(Exercise)
Filter out all lines without the word "binder" from the data below, please, and copy the rest.

(Records shown)
##############################

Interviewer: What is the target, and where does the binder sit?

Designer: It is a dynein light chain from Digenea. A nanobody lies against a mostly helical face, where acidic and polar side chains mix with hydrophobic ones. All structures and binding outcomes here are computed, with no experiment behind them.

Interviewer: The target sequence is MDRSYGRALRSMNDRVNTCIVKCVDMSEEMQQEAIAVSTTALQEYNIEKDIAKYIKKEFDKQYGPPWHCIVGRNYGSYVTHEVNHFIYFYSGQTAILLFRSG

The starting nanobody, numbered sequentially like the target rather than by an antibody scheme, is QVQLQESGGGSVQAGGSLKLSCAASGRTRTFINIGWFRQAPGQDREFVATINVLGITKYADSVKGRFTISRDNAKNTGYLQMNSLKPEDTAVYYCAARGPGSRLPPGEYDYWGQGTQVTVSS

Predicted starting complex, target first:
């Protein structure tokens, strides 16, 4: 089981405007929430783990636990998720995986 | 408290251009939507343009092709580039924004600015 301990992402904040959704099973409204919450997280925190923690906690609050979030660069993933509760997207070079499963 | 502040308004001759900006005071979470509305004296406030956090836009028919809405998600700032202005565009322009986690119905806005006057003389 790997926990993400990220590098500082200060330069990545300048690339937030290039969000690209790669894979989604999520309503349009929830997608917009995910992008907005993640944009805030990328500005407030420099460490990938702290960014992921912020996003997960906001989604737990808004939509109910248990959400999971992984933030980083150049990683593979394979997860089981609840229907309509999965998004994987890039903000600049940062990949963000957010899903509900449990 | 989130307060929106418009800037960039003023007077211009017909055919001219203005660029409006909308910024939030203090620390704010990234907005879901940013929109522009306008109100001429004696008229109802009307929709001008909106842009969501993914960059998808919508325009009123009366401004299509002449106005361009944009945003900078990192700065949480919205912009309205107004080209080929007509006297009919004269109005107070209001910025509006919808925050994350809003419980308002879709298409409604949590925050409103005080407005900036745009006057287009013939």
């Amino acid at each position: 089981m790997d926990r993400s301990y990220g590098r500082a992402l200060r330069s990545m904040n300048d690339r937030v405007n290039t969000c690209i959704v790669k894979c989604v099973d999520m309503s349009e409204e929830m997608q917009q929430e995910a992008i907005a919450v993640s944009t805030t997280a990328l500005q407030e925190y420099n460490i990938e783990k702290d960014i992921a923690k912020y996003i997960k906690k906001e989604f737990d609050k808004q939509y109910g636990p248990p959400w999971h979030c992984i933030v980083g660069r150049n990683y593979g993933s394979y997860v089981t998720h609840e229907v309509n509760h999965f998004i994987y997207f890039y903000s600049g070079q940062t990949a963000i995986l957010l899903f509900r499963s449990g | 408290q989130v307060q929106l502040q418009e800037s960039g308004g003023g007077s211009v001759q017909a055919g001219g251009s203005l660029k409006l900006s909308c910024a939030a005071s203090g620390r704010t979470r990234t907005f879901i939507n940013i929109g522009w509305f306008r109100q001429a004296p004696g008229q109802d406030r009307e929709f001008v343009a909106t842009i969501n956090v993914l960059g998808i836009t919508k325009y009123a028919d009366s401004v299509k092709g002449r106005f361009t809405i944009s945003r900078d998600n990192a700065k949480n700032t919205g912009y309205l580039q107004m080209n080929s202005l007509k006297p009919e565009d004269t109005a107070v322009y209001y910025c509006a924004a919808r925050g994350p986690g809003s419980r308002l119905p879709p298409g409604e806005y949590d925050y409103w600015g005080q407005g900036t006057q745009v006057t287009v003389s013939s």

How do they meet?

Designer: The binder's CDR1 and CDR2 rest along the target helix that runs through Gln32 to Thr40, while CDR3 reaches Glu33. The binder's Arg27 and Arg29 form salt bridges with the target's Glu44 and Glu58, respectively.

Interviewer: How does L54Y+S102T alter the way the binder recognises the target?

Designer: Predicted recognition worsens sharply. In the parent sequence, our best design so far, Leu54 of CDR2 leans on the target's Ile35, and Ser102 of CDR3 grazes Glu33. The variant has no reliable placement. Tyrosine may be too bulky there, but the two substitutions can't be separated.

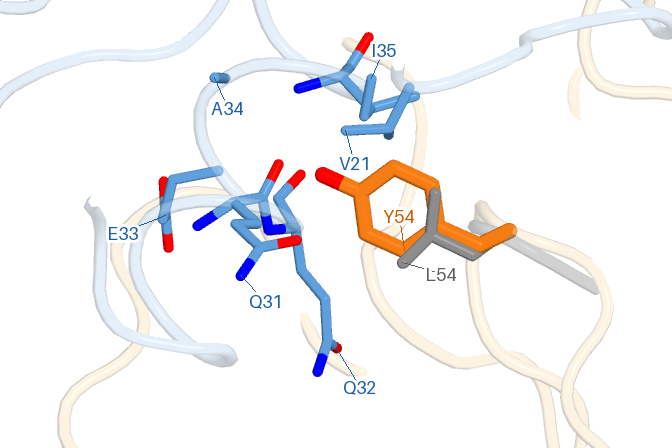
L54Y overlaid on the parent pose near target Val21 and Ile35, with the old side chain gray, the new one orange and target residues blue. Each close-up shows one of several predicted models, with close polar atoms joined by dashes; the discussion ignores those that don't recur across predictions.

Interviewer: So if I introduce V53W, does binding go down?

##############################

(Solution below)
Interviewer: What is the target, and where does the binder sit?
Designer: The binder's CDR1 and CDR2 rest along the target helix that runs through Gln32 to Thr40, while CDR3 reaches Glu33. The binder's Arg27 and Arg29 form salt bridges with the target's Glu44 and Glu58, respectively.
Interviewer: How does L54Y+S102T alter the way the binder recognises the target?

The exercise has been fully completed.